Die Ossi/Wessi Klassenfeind-Denkweise ist aber leider auch noch immer in den Köpfen der meisten Bürger verankert und wird auch kontinuierlich an jüngere Generationen weiter gegeben.
 
Das hier im Osten der Rassismus (offen und verdeckt) deutlich höher als im Bundesdurchschnitt ist, ist eine Tatsache. Kein Wunder, daß man hier so viele Leute auf die Straße bekommt.
 
Ok ok, ich habe es verstanden, die Asylbewerber haben so gut wie keine Chance auf einen Job, da sie keine Bildung haben, keine Erfahrung und die Sprache nicht sprechen, Aber wer bezahlt dann für ihren Unterhalt? Denn so wie es scheint, können sie das ja nicht selber und man hält sie nur aus Spass im Land. Denn beitragen können sie ja nichts.

Just sayin...
 
Durchbruch im Tarifstreit: Deutsche Bahn einigt sich mit den Lokführern

Die Deutsche Bahn und die Gewerkschaft Deutscher Lokomotivführer haben bei ihren Tarifverhandlungen in Berlin aus Sicht der Gewerkschaft einen "Durchbruch" erzielt. Sowohl Bahn als auch GDL hatten sich in den Gesprächen kompromissbereit gezeigt.
http://www.focus.de/finanzen/news/d...nigt-sich-mit-den-lokfuehrern_id_4353308.html
ja....einmalzahlung und ab januar wird weiter verhandelt :D
oder hab ich was überlesen
 
Mit anderen Worten, Asylbewerber sind der allerletzte Dreck? :?
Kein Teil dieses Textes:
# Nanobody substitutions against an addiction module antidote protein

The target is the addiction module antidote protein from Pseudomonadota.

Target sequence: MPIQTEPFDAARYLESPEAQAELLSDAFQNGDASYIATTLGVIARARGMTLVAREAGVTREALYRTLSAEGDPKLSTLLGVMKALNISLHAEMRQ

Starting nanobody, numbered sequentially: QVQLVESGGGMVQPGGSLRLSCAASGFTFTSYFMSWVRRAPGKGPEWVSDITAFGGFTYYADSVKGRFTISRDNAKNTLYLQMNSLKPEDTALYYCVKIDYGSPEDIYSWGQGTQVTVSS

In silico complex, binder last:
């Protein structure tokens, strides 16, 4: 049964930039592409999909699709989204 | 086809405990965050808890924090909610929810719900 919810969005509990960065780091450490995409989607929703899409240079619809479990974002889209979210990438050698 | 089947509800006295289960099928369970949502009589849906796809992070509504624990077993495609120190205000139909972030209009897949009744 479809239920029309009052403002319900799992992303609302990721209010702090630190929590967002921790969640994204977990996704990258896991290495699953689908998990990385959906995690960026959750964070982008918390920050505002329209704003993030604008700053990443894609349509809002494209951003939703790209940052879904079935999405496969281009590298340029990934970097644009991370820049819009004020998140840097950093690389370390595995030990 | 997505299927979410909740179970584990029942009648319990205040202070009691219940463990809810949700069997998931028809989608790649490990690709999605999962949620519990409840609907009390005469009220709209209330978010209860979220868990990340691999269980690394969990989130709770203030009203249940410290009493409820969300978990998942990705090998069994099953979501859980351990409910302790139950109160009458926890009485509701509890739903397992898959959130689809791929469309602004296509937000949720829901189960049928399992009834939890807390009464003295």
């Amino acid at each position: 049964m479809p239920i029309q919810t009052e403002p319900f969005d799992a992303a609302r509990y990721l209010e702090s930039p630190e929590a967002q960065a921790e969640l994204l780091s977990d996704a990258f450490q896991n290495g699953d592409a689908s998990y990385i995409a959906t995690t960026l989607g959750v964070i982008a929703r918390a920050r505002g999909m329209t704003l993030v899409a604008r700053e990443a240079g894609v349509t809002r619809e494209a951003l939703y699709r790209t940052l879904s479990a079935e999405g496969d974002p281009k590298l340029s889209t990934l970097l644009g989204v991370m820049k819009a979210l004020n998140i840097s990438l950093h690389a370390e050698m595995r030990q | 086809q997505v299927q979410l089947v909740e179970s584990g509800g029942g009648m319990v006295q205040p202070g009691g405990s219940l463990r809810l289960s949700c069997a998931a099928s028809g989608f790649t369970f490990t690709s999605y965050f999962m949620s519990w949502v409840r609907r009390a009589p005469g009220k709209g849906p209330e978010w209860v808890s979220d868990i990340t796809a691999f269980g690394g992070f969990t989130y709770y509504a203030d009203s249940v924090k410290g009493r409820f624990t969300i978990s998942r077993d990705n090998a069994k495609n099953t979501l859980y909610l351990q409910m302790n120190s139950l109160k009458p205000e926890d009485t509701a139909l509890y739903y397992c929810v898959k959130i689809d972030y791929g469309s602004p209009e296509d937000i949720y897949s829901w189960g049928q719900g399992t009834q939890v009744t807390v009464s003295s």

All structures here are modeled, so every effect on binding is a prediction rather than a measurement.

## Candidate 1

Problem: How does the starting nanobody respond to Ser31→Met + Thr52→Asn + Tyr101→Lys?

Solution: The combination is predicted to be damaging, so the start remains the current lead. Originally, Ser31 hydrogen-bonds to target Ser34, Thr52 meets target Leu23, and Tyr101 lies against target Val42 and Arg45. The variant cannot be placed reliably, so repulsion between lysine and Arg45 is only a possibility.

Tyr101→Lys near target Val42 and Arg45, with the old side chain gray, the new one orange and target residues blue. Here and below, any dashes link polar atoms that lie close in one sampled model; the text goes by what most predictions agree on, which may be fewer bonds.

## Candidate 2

Sorry, habe das unterwegs mit dem Handy gepostet und eigentlich gedacht, es würde jeder lesen können und hätte auch nicht so einfach eine deutsche Übersetzung dazu packen können. Mache ich aber mal, da offenbar Bedarf besteht:

"Klar klauen Ausländer deinen Job. Aber wenn jemand ohne Kontakte, Geld, oder Sprachkenntnisse deinen Job klaut, bist du vielleicht einfach Scheisse."

@ Yzerman: Ich habe keine Ahnung, was mit deinem Posting sagen willst. Wer "hält Asylbewerber im Land"? Warum meinst du, dass diese "nichts beitragen können"?